The self-help people would tell me this is about control. The spiritual people would tell me to find the ocean within. The therapists would ask me what the ocean represents. It represents the ocean. I don’t know how to make that sentence any more plain. Sometimes the thing you miss is the thing you miss and there is no door behind it, no deeper room, no revelation waiting to be unlocked. Sometimes you just need to stand in front of something ancient and thoughtless and let it be louder than you are.
I miss the one thing on this planet that was louder than my head. That is all this is. I miss it and every day I don’t go back to it the missing becomes more a part of me, like a second pulse, like something that has moved into my blood and set up residence and will not leave because it has nowhere to go either.

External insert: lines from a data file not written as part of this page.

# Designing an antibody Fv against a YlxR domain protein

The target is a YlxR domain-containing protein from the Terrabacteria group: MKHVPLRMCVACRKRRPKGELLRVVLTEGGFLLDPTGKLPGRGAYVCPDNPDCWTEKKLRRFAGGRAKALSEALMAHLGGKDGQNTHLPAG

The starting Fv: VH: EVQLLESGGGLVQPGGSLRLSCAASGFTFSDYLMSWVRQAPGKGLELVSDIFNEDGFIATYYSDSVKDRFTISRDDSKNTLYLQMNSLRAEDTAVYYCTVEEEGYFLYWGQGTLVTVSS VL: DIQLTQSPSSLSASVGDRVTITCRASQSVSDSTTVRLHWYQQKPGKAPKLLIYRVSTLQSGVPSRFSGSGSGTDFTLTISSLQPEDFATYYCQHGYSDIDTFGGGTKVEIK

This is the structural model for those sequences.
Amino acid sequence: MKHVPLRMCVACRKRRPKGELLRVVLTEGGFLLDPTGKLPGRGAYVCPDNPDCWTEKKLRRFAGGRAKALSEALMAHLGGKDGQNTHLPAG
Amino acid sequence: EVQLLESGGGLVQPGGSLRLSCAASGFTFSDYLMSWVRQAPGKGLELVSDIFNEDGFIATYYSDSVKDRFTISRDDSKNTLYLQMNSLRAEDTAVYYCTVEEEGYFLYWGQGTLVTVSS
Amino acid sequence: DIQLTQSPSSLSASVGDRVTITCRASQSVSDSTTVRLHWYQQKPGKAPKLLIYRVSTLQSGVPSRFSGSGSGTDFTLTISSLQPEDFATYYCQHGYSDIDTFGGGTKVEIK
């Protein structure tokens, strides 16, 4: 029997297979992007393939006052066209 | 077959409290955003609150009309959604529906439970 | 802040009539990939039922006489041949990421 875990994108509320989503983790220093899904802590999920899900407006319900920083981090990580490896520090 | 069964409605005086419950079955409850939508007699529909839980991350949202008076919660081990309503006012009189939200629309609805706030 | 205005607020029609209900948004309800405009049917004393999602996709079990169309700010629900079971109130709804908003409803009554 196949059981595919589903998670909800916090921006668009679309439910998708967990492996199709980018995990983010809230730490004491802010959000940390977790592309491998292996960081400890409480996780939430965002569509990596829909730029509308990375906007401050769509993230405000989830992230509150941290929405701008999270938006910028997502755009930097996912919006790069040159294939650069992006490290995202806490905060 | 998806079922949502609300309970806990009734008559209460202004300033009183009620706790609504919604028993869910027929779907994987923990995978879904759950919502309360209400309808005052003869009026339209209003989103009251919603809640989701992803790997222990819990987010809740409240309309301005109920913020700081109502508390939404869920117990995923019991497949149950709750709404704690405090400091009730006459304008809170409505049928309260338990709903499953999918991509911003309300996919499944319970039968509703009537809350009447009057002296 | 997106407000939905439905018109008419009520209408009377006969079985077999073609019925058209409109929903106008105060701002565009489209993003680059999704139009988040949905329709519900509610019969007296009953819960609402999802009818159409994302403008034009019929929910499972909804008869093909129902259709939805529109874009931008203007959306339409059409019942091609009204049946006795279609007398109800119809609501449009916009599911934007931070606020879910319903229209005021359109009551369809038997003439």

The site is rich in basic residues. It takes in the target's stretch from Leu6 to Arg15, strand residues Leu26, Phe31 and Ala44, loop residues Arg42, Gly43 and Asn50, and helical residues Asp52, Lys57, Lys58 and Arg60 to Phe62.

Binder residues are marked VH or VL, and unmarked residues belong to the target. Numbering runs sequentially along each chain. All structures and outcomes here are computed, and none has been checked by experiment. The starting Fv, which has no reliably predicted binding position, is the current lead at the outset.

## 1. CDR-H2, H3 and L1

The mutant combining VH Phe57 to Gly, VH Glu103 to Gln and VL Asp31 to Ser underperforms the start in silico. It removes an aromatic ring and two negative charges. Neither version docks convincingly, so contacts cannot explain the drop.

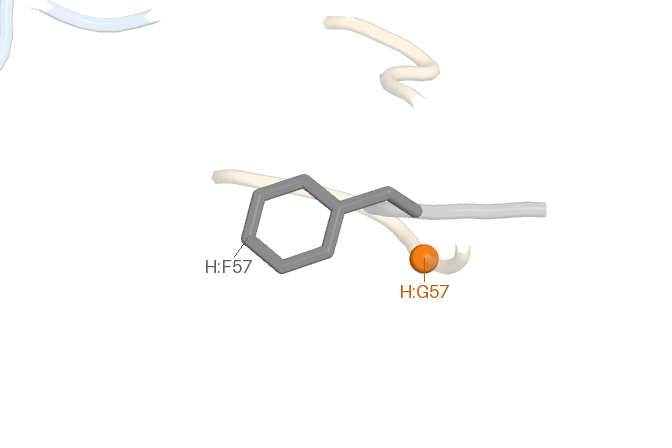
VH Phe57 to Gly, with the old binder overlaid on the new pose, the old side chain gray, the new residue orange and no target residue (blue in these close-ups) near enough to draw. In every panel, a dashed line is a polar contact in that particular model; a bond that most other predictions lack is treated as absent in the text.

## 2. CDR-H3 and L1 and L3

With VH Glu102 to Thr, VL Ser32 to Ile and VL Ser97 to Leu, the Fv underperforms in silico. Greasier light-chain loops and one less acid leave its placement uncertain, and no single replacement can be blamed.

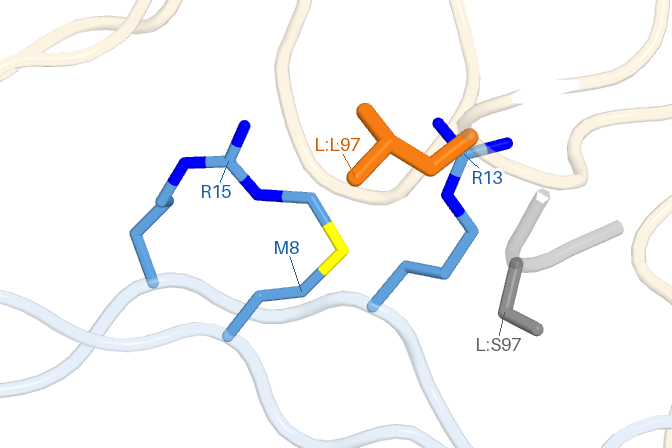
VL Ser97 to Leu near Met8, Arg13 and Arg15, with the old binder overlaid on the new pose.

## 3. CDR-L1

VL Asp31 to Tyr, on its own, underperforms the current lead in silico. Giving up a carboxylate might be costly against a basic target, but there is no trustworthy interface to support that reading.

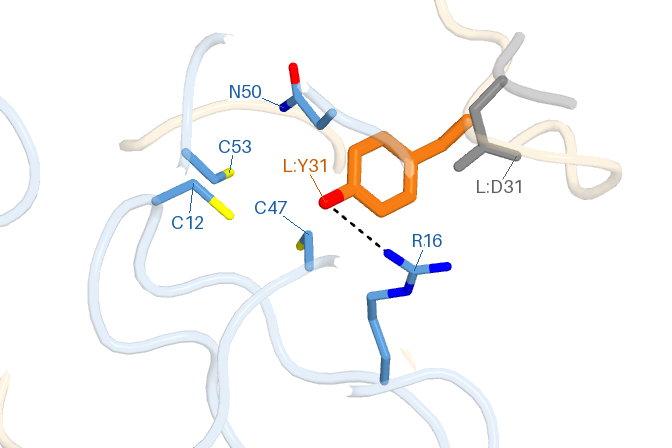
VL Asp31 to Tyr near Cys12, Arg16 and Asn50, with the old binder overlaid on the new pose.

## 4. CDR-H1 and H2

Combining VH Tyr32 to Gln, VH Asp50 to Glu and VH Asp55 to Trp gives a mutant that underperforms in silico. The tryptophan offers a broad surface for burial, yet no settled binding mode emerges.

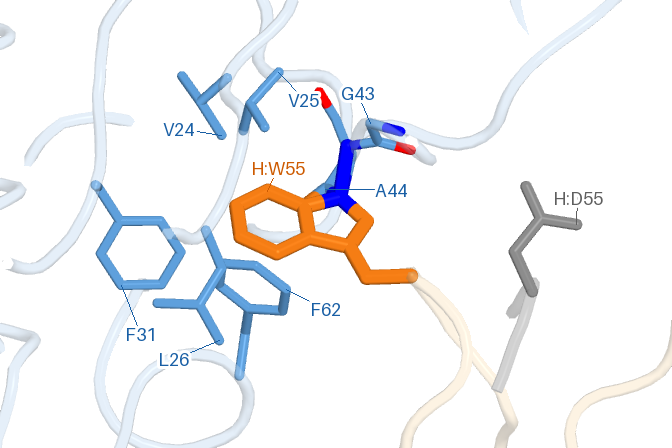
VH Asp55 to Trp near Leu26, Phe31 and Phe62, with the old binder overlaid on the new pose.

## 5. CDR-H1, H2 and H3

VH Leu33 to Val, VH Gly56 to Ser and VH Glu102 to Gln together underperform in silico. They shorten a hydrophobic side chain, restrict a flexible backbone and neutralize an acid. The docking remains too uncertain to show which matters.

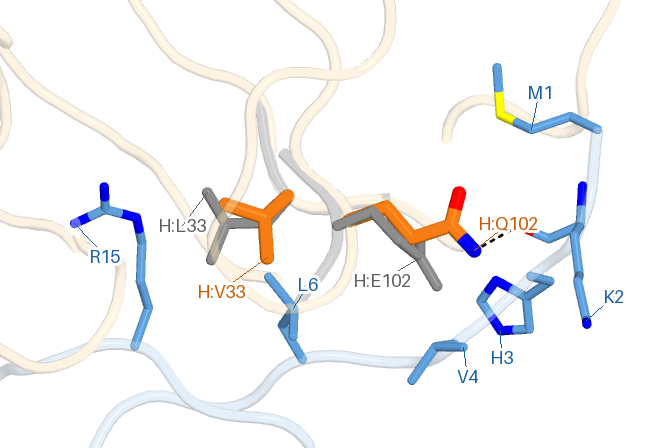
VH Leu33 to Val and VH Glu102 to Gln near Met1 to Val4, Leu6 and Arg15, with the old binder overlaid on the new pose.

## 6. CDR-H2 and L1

I drove by the lake a while back. I sat in the car for a while. Then I got out and walked to where the water was and I stood there. The wind was up and the waves were decent and I could almost, almost, if I closed my eyes, if I let the wind take me, if I stopped knowing where I was.
Almost.
Then I opened my eyes and it was still the lake and I was still in the Midwest and the ocean was still a thousand miles from every direction and I got back in the car and drove home and did not say anything about it to anyone because what is there to say. I am homesick for something that is not a home. I am grieving something that is not dead. I am missing something that does not miss me back and never did and that was always the point, the whole point, the entire unbearable perfect point.
The ocean does not know I exist. That is why I need it. Everything else knows. Everything else has an opinion. Everything else wants me to be something or do something or feel something specific and the ocean just moves, it just moves, it has been moving since before there were people to stand in front of it and feel small and it will keep moving after I am gone and there is a comfort in that so severe that I cannot find it anywhere else and I have looked, God knows I have looked, and it is not in the lake, it is not in the rain, it is not in the bathtub or the sound machine or the memory.
It is in the ocean. It was always in the ocean. And I am not there.



Gosh, I've been feeling this homesickness for the water. the big blue. the expanse. big Mama Ocean. I've been high up on the mountains for so many years now. I’ve been grateful for a perspective that is so wide and grand (as well as great depths inside the valley and caves) but that immensity: of the waves, the depths, the womb. the beginning... I miss it so dearly. I feel crunchy, like I'm drying out without her misty kiss.
I have heard that many old souls are getting called back home to the ocean. There is so much more I wish I could share here about this call. but yeah. With you. No matter how many rivers, waterfalls, streams I visit and sit with... no matter how many rains I sit in... it's not mama Mar.
Oh my, did this ever speak to me. I also live in a state bordering a Great Lake and, yet, I would drive the many hours to ‘just be’ by the sea. The sea gives me both roots and wings. It is my ancestry, my rock, and my heart. The lake and freshwater would not do for me - no smell of salt air and being bound in by land is not for me. Give me the sea anytime and my restlessness is cured and I can breathe. Loved this!